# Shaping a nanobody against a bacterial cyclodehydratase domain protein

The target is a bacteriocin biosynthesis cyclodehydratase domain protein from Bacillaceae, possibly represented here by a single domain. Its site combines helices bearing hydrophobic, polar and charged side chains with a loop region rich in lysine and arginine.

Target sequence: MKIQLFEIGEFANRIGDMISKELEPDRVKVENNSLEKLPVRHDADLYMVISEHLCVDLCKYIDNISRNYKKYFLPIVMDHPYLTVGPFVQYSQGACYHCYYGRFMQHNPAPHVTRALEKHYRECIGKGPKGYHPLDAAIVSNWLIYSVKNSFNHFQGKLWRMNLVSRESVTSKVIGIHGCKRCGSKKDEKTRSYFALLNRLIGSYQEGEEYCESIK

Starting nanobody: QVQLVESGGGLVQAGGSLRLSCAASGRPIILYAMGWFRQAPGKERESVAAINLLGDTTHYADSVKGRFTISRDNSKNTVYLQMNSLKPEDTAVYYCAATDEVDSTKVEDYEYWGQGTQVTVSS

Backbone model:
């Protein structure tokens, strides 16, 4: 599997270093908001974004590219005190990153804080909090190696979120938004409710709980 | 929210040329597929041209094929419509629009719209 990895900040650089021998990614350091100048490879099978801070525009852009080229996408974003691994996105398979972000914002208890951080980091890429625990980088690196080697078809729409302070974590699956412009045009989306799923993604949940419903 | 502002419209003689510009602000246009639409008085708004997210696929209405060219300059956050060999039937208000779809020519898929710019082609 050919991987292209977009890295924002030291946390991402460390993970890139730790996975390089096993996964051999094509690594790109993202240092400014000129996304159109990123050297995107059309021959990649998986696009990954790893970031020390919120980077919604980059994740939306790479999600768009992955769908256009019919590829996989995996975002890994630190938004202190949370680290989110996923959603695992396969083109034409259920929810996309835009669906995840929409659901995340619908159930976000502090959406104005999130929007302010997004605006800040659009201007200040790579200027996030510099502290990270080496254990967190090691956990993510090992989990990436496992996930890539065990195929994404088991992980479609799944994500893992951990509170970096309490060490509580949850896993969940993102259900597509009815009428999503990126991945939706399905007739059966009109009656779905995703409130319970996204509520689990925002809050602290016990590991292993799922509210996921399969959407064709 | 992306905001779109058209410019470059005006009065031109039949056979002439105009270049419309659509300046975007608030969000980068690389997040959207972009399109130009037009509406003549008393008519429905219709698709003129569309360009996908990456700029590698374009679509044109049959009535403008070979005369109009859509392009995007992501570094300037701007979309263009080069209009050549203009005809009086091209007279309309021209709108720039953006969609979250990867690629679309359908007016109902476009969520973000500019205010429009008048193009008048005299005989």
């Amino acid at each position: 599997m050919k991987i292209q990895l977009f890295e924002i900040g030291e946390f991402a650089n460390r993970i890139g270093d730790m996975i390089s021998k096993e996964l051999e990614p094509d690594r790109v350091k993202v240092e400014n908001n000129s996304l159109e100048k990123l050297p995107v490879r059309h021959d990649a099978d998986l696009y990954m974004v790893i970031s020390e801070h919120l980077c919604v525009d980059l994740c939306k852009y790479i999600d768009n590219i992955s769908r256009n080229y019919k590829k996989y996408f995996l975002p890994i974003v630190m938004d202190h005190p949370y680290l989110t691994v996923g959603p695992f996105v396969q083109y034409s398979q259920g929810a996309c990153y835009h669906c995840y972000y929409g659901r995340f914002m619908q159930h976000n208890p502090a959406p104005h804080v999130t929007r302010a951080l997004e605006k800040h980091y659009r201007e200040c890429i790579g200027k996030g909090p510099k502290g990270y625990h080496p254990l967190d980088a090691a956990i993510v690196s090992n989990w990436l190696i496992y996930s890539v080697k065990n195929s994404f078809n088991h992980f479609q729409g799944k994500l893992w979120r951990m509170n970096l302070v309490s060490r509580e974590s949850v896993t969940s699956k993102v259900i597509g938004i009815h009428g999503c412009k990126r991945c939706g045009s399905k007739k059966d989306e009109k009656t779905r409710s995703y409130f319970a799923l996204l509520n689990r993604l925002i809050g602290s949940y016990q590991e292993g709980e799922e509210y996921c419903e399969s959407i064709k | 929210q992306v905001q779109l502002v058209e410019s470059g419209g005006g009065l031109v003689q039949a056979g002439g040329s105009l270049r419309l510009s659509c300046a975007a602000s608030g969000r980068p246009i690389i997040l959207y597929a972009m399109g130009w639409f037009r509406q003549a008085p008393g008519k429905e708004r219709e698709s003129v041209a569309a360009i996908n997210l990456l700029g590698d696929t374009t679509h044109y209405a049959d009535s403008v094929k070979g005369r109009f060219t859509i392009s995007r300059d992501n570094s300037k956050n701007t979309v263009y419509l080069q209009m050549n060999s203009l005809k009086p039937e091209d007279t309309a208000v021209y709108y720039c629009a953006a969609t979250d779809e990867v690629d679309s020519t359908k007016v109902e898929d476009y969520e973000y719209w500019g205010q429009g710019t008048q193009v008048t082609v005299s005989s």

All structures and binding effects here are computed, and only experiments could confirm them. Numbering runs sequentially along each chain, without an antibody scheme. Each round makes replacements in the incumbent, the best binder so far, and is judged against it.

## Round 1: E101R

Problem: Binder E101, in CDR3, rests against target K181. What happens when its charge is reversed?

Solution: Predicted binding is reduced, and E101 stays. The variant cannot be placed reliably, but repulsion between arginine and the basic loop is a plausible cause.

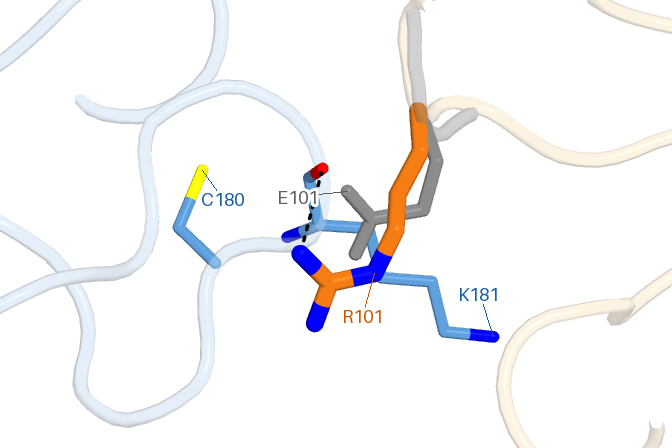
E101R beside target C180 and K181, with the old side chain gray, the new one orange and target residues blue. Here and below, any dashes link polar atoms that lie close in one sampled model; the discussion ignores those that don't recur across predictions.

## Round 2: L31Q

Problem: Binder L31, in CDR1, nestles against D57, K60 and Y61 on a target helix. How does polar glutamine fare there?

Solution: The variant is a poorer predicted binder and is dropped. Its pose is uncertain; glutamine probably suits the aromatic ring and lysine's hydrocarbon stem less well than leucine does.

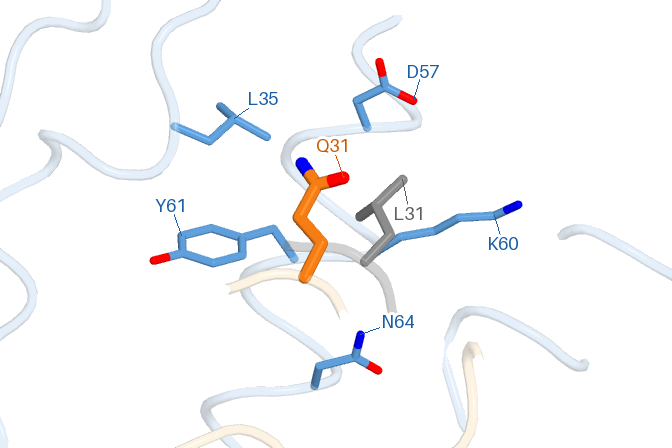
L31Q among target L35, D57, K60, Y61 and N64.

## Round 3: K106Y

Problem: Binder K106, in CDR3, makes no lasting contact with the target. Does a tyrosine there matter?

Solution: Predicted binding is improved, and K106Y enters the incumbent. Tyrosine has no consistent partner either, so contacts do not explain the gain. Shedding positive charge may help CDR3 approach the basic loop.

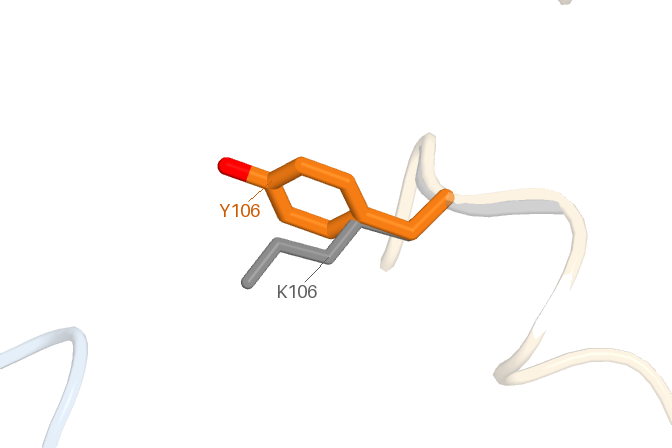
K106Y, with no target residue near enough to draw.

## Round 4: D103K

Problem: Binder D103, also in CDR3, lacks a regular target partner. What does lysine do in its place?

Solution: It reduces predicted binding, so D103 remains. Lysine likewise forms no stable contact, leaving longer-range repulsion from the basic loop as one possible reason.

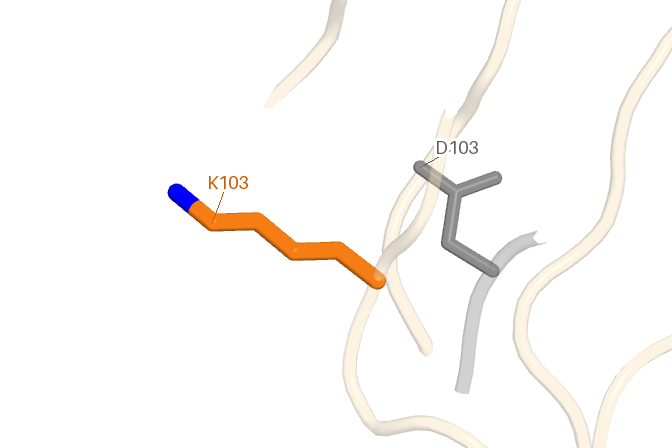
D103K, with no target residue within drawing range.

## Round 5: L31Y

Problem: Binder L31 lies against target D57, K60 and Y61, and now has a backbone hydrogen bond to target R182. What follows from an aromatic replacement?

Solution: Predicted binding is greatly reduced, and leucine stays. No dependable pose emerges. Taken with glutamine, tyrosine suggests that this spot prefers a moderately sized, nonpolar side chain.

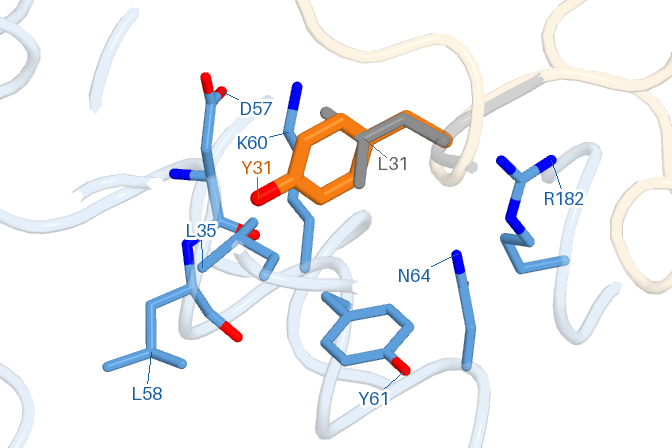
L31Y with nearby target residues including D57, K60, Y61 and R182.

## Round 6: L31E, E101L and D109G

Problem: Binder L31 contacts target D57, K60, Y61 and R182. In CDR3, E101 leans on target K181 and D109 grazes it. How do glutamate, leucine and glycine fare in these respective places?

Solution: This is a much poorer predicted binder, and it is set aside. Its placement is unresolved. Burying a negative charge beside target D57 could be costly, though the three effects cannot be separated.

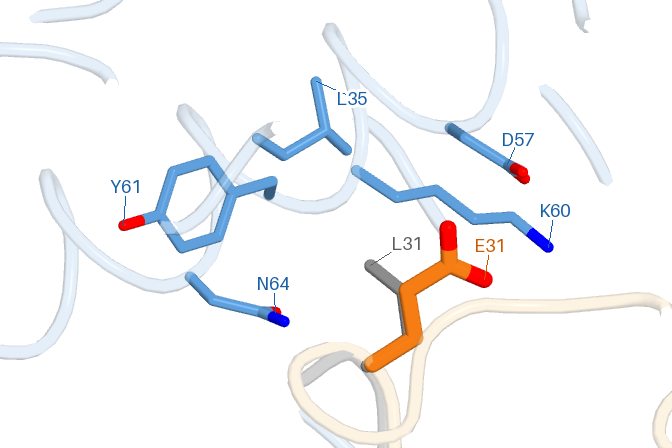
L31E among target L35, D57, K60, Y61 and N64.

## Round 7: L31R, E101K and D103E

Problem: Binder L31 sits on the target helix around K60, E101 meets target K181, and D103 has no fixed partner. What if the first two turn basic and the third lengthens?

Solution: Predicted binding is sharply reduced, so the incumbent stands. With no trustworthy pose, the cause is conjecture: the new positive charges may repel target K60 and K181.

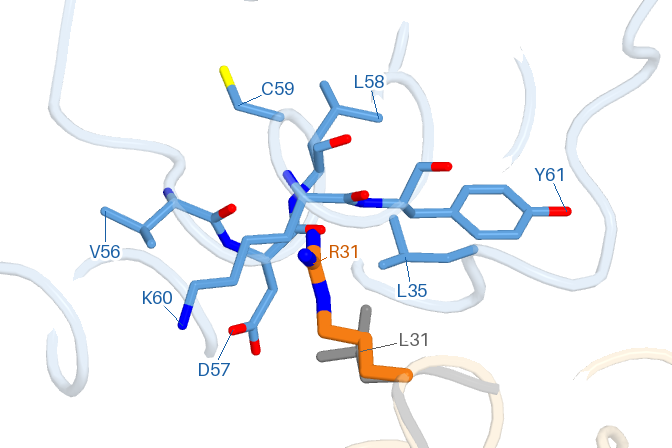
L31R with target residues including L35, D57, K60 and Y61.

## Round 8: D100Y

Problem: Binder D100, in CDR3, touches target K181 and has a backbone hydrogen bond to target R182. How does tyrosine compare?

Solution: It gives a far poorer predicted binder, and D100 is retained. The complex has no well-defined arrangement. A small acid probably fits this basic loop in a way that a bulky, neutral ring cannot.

Task goal: The lines to return are those in the material above that hold "arginine".

Result:
The target is a bacteriocin biosynthesis cyclodehydratase domain protein from Bacillaceae, possibly represented here by a single domain. Its site combines helices bearing hydrophobic, polar and charged side chains with a loop region rich in lysine and arginine.
Solution: Predicted binding is reduced, and E101 stays. The variant cannot be placed reliably, but repulsion between arginine and the basic loop is a plausible cause.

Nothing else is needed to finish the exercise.